Prevalence of adverse events was generally low; the most relevant ones were related to sleepiness, although this is a relatively difficult factor to be analyzed. Sleepiness is a symptom of high prevalence in the population in general, and is usually a consequence of one's life style. When asked more actively about the presence of sleepiness, patients tend to overrate the symptom, thus leading to an overestimation of the relationship between sleepiness and the medication. On the other hand, it is known that antihistamines do introduce a certain degree of sleepiness. This study did not have a control group, and it is therefore impossible to tell how much sleepiness derived from the medication itself and how much originated from patients overrating the symptom. However, most patients had mild symptoms that did not interfere with their productivity at work or adversely impact their social lives. Additionally, (8%) patients improved from sleepiness after the first week of treatment, indicating that the effects of rupatadine upon the central nervous system are mild, not very prevalent (+10%), and that they tend to improve with use as also shown in other studies. No adverse cardiac events were reported in the study, an important addition to the safety of rupatadine, as arrhythmia cases have been described in association with other antihistamines as terfenadine.

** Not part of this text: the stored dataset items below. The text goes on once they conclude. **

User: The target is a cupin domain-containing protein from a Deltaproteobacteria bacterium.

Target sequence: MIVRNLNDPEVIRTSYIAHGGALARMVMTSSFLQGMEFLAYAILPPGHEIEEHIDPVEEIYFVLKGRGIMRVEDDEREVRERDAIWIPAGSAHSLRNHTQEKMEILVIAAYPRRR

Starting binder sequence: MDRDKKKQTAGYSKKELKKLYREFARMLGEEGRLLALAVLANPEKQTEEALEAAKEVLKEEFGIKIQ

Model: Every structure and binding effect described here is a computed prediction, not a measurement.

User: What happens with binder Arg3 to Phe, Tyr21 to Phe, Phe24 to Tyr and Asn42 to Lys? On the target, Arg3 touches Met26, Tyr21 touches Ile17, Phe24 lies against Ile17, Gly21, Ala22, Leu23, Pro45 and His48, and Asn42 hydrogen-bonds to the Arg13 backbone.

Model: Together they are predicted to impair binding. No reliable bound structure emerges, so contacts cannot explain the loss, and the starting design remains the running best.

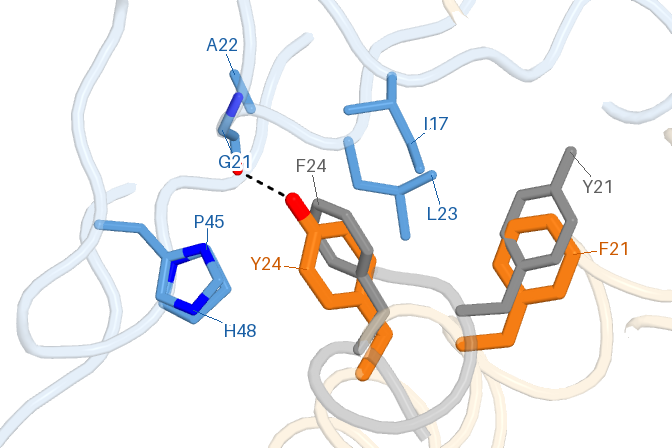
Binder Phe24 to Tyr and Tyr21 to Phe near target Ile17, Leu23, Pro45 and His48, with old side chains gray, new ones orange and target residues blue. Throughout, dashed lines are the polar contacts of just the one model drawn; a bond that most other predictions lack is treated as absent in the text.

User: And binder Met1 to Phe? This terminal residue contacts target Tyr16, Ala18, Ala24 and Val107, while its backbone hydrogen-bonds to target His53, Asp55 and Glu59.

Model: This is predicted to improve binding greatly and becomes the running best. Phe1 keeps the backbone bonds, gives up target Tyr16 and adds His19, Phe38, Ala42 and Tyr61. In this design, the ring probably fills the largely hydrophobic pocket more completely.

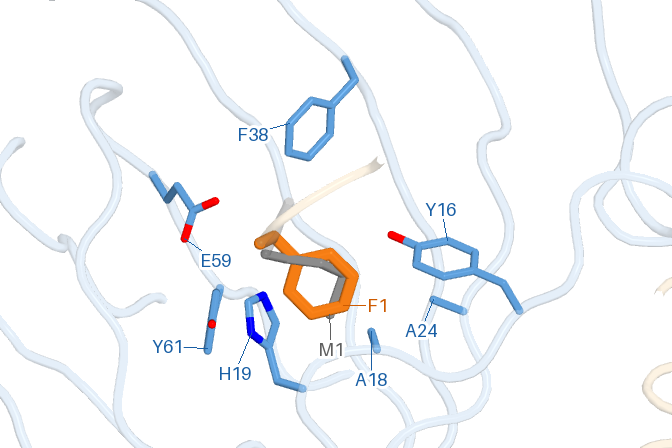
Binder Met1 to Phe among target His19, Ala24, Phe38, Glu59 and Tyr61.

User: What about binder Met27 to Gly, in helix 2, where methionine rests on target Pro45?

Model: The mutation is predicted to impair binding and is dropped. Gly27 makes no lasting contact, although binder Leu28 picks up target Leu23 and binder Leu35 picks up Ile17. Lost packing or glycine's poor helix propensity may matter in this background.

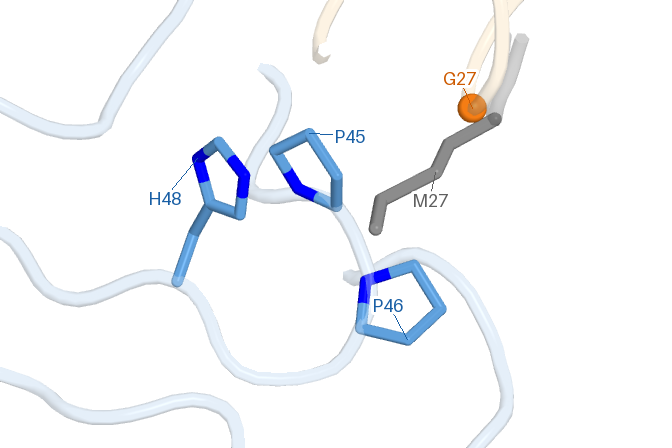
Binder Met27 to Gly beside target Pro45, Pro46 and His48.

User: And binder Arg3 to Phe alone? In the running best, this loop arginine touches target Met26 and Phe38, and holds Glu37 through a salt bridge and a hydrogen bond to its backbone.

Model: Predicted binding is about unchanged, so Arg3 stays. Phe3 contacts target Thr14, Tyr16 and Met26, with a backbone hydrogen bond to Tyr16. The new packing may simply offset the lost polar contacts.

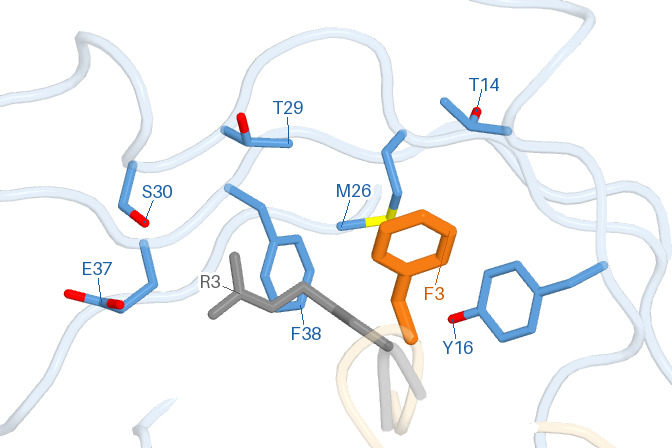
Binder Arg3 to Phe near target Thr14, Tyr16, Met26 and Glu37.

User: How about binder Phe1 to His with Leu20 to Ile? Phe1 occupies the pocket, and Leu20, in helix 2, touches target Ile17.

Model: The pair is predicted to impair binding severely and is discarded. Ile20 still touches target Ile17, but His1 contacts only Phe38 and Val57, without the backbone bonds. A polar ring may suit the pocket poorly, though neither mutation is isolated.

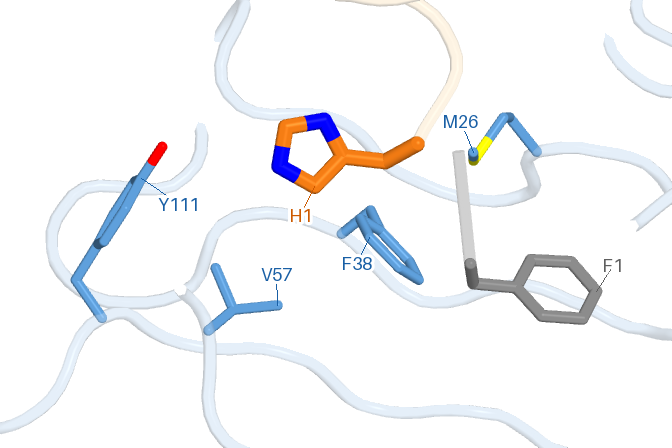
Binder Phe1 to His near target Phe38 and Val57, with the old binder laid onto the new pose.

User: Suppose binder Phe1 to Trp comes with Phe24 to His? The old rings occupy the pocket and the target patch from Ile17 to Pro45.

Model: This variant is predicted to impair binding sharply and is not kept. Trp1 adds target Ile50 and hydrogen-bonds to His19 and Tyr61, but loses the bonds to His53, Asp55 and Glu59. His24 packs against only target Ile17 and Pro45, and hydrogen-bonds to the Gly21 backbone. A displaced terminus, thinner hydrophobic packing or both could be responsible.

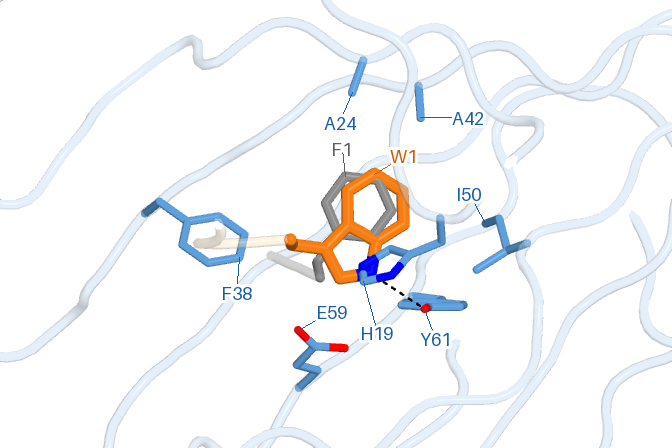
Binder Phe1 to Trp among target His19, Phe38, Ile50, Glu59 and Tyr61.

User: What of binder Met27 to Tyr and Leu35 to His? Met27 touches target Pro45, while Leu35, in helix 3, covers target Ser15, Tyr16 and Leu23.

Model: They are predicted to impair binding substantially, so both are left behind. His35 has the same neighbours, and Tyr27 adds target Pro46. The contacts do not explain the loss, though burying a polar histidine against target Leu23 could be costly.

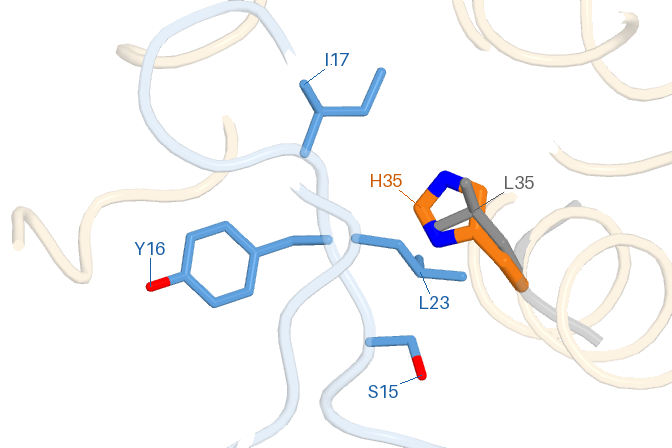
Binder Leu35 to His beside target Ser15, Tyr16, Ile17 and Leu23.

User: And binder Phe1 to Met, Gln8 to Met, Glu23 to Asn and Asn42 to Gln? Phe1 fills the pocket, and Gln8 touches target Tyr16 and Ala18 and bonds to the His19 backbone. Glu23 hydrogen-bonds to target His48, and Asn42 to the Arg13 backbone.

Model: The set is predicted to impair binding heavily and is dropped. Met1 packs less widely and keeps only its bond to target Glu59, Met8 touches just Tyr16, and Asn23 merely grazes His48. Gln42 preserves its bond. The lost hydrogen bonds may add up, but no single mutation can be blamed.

All other adverse events related to the use of rupatadine had similar prevalence rates to those reported in other studies, including what was observed in the control groups of these studies, making it even harder to interpret the occurrence of such adverse events. However, for safety reasons the observed events should be seen as potentially connected to the medication.

CONCLUSION

No control groups were defined in this study to compare rupatadine against other drugs or placebo. Thus, the assessment of efficacy is subject to other factors, such as the natural history of the disease or placebo effect.

Therefore, we may conclude that even in the Brazilian population rupatadine can effectively manage the signs and symptoms of moderate persistent allergic rhinitis, and that its effect lasted for the period of two weeks. We may also add that rupatadine in therapeutic dosages is safe and offers low side effect rates.